DATA FOR PROCESSING ▸

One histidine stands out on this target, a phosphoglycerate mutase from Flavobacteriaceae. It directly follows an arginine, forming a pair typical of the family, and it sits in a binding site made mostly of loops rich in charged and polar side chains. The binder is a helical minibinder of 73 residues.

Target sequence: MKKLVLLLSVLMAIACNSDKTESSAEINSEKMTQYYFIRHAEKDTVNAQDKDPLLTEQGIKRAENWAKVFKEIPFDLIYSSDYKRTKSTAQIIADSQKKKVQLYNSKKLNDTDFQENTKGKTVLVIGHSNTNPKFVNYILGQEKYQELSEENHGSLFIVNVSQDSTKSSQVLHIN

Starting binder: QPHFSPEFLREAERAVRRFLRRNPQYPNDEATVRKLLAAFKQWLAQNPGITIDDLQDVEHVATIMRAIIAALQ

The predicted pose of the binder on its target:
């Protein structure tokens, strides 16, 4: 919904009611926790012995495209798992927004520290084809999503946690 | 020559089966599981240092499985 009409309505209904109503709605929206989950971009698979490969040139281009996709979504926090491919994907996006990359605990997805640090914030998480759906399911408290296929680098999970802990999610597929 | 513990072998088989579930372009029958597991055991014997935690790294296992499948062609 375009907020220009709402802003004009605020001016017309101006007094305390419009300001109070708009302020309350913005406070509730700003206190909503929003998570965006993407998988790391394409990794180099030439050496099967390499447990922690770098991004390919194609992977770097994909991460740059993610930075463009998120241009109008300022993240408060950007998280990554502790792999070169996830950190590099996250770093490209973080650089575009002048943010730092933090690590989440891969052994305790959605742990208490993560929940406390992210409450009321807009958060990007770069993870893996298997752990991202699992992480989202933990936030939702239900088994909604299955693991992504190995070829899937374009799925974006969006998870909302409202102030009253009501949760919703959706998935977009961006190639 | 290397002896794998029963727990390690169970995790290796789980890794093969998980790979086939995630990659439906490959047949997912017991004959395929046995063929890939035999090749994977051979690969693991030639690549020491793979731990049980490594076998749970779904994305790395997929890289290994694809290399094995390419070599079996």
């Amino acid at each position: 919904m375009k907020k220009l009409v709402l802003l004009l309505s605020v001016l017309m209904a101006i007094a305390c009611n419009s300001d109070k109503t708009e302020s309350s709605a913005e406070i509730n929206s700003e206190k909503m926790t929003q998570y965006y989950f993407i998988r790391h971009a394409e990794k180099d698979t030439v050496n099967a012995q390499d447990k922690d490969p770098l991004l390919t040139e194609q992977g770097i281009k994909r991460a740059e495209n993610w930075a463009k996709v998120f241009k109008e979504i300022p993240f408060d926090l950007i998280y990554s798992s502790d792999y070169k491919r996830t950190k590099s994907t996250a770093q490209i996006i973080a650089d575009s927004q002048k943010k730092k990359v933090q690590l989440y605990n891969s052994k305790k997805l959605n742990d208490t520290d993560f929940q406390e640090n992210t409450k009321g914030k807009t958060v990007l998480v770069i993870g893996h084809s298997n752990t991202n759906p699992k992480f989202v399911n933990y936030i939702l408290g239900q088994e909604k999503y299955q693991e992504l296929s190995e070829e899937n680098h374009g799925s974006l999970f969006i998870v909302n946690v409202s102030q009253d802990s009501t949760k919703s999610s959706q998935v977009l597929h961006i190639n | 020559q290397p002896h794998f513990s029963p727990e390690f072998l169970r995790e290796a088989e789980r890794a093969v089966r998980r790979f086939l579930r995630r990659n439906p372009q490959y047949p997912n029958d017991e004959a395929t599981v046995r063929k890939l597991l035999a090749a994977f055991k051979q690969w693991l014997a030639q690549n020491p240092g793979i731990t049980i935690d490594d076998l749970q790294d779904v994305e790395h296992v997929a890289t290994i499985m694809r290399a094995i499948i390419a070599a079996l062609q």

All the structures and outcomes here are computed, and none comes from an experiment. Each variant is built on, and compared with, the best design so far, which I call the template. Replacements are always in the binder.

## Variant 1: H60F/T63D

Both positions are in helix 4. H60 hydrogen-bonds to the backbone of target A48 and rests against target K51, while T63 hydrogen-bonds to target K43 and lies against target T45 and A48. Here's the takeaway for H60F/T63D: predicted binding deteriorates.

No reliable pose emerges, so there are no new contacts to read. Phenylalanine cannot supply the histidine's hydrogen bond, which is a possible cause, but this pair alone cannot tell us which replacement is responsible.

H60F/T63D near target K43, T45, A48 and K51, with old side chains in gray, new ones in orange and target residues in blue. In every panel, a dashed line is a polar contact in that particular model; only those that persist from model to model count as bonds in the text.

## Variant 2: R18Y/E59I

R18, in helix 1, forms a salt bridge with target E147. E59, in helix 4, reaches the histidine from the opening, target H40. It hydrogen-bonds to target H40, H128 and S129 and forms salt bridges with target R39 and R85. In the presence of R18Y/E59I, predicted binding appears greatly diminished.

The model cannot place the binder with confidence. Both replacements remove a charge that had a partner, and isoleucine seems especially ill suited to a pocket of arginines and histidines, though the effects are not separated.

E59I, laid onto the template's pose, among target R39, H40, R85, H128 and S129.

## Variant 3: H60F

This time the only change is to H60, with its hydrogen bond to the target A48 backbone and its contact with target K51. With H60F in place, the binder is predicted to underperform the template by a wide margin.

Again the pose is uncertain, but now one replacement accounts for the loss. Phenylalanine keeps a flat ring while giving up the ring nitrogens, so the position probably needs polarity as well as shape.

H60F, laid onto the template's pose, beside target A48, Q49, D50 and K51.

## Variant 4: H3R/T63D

INSTRUCTIONS FOR THE TASK ▸ Reproduce the data above in full. Leave nothing out.

ANSWER TO THIS TASK ▸
One histidine stands out on this target, a phosphoglycerate mutase from Flavobacteriaceae. It directly follows an arginine, forming a pair typical of the family, and it sits in a binding site made mostly of loops rich in charged and polar side chains. The binder is a helical minibinder of 73 residues.

Target sequence: MKKLVLLLSVLMAIACNSDKTESSAEINSEKMTQYYFIRHAEKDTVNAQDKDPLLTEQGIKRAENWAKVFKEIPFDLIYSSDYKRTKSTAQIIADSQKKKVQLYNSKKLNDTDFQENTKGKTVLVIGHSNTNPKFVNYILGQEKYQELSEENHGSLFIVNVSQDSTKSSQVLHIN

Starting binder: QPHFSPEFLREAERAVRRFLRRNPQYPNDEATVRKLLAAFKQWLAQNPGITIDDLQDVEHVATIMRAIIAALQ

The predicted pose of the binder on its target:
């Protein structure tokens, strides 16, 4: 919904009611926790012995495209798992927004520290084809999503946690 | 020559089966599981240092499985 009409309505209904109503709605929206989950971009698979490969040139281009996709979504926090491919994907996006990359605990997805640090914030998480759906399911408290296929680098999970802990999610597929 | 513990072998088989579930372009029958597991055991014997935690790294296992499948062609 375009907020220009709402802003004009605020001016017309101006007094305390419009300001109070708009302020309350913005406070509730700003206190909503929003998570965006993407998988790391394409990794180099030439050496099967390499447990922690770098991004390919194609992977770097994909991460740059993610930075463009998120241009109008300022993240408060950007998280990554502790792999070169996830950190590099996250770093490209973080650089575009002048943010730092933090690590989440891969052994305790959605742990208490993560929940406390992210409450009321807009958060990007770069993870893996298997752990991202699992992480989202933990936030939702239900088994909604299955693991992504190995070829899937374009799925974006969006998870909302409202102030009253009501949760919703959706998935977009961006190639 | 290397002896794998029963727990390690169970995790290796789980890794093969998980790979086939995630990659439906490959047949997912017991004959395929046995063929890939035999090749994977051979690969693991030639690549020491793979731990049980490594076998749970779904994305790395997929890289290994694809290399094995390419070599079996």
């Amino acid at each position: 919904m375009k907020k220009l009409v709402l802003l004009l309505s605020v001016l017309m209904a101006i007094a305390c009611n419009s300001d109070k109503t708009e302020s309350s709605a913005e406070i509730n929206s700003e206190k909503m926790t929003q998570y965006y989950f993407i998988r790391h971009a394409e990794k180099d698979t030439v050496n099967a012995q390499d447990k922690d490969p770098l991004l390919t040139e194609q992977g770097i281009k994909r991460a740059e495209n993610w930075a463009k996709v998120f241009k109008e979504i300022p993240f408060d926090l950007i998280y990554s798992s502790d792999y070169k491919r996830t950190k590099s994907t996250a770093q490209i996006i973080a650089d575009s927004q002048k943010k730092k990359v933090q690590l989440y605990n891969s052994k305790k997805l959605n742990d208490t520290d993560f929940q406390e640090n992210t409450k009321g914030k807009t958060v990007l998480v770069i993870g893996h084809s298997n752990t991202n759906p699992k992480f989202v399911n933990y936030i939702l408290g239900q088994e909604k999503y299955q693991e992504l296929s190995e070829e899937n680098h374009g799925s974006l999970f969006i998870v909302n946690v409202s102030q009253d802990s009501t949760k919703s999610s959706q998935v977009l597929h961006i190639n | 020559q290397p002896h794998f513990s029963p727990e390690f072998l169970r995790e290796a088989e789980r890794a093969v089966r998980r790979f086939l579930r995630r990659n439906p372009q490959y047949p997912n029958d017991e004959a395929t599981v046995r063929k890939l597991l035999a090749a994977f055991k051979q690969w693991l014997a030639q690549n020491p240092g793979i731990t049980i935690d490594d076998l749970q790294d779904v994305e790395h296992v997929a890289t290994i499985m694809r290399a094995i499948i390419a070599a079996l062609q």

All the structures and outcomes here are computed, and none comes from an experiment. Each variant is built on, and compared with, the best design so far, which I call the template. Replacements are always in the binder.

## Variant 1: H60F/T63D

Both positions are in helix 4. H60 hydrogen-bonds to the backbone of target A48 and rests against target K51, while T63 hydrogen-bonds to target K43 and lies against target T45 and A48. Here's the takeaway for H60F/T63D: predicted binding deteriorates.

No reliable pose emerges, so there are no new contacts to read. Phenylalanine cannot supply the histidine's hydrogen bond, which is a possible cause, but this pair alone cannot tell us which replacement is responsible.

H60F/T63D near target K43, T45, A48 and K51, with old side chains in gray, new ones in orange and target residues in blue. In every panel, a dashed line is a polar contact in that particular model; only those that persist from model to model count as bonds in the text.

## Variant 2: R18Y/E59I

R18, in helix 1, forms a salt bridge with target E147. E59, in helix 4, reaches the histidine from the opening, target H40. It hydrogen-bonds to target H40, H128 and S129 and forms salt bridges with target R39 and R85. In the presence of R18Y/E59I, predicted binding appears greatly diminished.

The model cannot place the binder with confidence. Both replacements remove a charge that had a partner, and isoleucine seems especially ill suited to a pocket of arginines and histidines, though the effects are not separated.

E59I, laid onto the template's pose, among target R39, H40, R85, H128 and S129.

## Variant 3: H60F

This time the only change is to H60, with its hydrogen bond to the target A48 backbone and its contact with target K51. With H60F in place, the binder is predicted to underperform the template by a wide margin.

Again the pose is uncertain, but now one replacement accounts for the loss. Phenylalanine keeps a flat ring while giving up the ring nitrogens, so the position probably needs polarity as well as shape.

H60F, laid onto the template's pose, beside target A48, Q49, D50 and K51.

## Variant 4: H3R/T63D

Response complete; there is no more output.